= NetTraveler =

Computer spyware

NetTraveler or TravNet is spyware that dates from 2004 and that has been actively used at least until 2016, infecting hundreds of often high-profile servers in dozens of countries.

The name of this malware is based on the fact that early versions of it contained the string "NetTraveler is Running!". It is used by attackers for advanced persistent threats to survey their victims. It can transfer large amounts of private information from systems of victims to C&C servers, functioning as a trojan horse and backdoor to these systems.

Spear-phishing with Office documents like MS Word documents is used to infect vulnerable systems, targeting the vulnerabilities. The attackers use news articles that are relevant to their targets for their spear fishing.

Kaspersky Lab found that certain victims that were infected with NetTraveler were also infected by Red October, although no direct relation with this malware was established. The multiple infections might be accounted for by the fact that these were high-profile victims like government agencies, nuclear power installations and embassies in dozens of countries.

Command and Control servers that were involved in NetTraveler attacks were located in the United States, Hong Kong and China, which used more than 100 URLs.

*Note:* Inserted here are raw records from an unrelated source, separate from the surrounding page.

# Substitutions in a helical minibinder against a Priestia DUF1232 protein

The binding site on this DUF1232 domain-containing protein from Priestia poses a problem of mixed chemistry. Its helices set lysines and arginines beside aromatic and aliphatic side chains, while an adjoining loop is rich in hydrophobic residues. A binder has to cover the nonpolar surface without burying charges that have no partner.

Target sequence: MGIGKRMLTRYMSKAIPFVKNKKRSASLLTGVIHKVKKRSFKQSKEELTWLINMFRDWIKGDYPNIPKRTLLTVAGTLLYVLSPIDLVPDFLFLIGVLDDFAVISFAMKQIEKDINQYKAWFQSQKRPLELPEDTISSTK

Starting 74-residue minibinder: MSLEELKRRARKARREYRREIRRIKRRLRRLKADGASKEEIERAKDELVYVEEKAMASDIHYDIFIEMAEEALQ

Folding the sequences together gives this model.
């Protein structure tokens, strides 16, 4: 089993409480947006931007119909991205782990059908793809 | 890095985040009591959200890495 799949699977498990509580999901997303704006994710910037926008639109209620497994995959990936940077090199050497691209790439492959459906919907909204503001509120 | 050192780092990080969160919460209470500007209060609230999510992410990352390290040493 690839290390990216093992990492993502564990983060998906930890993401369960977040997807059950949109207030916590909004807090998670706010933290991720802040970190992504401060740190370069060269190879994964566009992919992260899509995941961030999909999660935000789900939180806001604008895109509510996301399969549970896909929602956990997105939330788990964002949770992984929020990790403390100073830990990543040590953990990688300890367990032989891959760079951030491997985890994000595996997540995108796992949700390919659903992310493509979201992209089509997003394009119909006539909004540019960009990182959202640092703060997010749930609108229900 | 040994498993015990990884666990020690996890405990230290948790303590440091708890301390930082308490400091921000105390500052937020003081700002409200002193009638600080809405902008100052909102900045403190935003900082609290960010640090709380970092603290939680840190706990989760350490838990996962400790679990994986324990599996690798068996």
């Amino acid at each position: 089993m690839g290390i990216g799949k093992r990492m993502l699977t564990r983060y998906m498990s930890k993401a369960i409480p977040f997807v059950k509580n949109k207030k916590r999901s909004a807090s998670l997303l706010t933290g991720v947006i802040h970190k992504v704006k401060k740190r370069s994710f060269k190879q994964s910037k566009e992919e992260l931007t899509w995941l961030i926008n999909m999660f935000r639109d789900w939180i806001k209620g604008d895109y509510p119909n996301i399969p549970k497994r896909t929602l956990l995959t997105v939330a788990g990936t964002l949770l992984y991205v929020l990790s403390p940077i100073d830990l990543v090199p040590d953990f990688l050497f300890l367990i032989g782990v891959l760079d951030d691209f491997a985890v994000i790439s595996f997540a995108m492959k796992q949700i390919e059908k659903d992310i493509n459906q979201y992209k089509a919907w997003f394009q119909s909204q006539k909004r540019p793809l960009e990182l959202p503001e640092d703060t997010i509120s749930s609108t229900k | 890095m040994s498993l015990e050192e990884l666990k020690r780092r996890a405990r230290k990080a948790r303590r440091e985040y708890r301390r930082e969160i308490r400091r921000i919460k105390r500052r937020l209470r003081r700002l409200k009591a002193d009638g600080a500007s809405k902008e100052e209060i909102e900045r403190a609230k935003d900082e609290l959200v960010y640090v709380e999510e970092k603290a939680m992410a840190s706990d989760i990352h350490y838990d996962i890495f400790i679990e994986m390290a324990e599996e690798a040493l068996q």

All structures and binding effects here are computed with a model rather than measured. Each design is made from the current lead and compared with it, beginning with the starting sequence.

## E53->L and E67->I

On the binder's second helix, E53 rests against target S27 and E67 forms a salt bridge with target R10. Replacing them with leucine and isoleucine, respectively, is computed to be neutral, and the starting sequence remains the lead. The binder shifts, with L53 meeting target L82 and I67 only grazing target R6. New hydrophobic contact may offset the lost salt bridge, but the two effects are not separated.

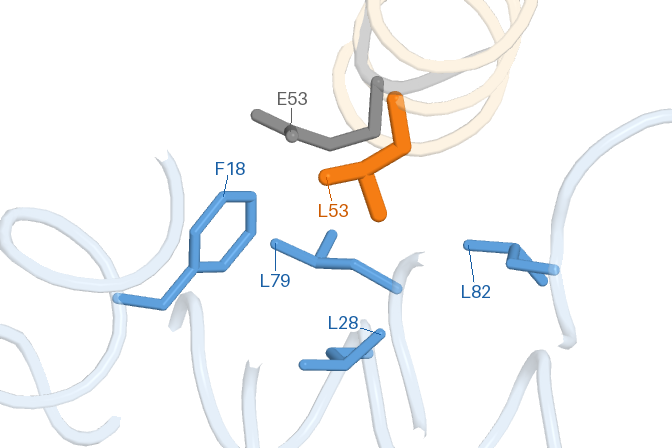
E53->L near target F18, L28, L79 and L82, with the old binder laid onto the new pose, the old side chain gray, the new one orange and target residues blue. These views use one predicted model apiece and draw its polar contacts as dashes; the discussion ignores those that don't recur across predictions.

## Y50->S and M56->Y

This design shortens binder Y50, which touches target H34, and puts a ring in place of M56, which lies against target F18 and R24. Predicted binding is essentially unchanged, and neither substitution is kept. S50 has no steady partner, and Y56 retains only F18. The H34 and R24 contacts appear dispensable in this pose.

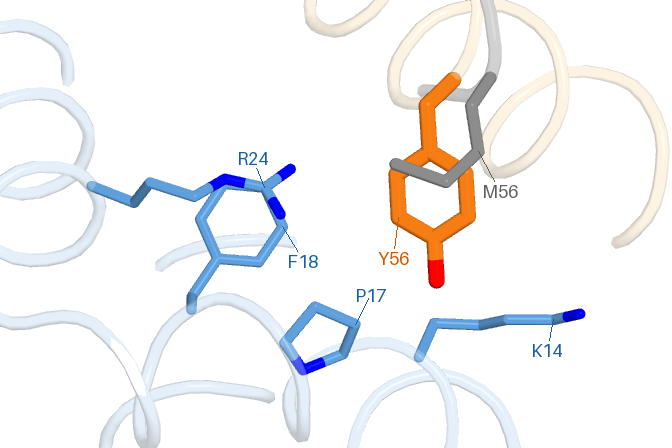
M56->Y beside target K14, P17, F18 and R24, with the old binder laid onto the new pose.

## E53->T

These C&C servers mostly ran IIS 6/7.

According to Kaspersky Lab, NetTraveler is used by a medium-sized threat actor group from China.

There are several ways to get rid of NetTraveler on an infected system, like with Virus Removal Tools and the SpyHunter Removal Tool. It is also possible to remove this malware manually.

Specially targeted countries included Russia, India, Pakistan, Mongolia, Kyrgyzstan and Kazakhstan.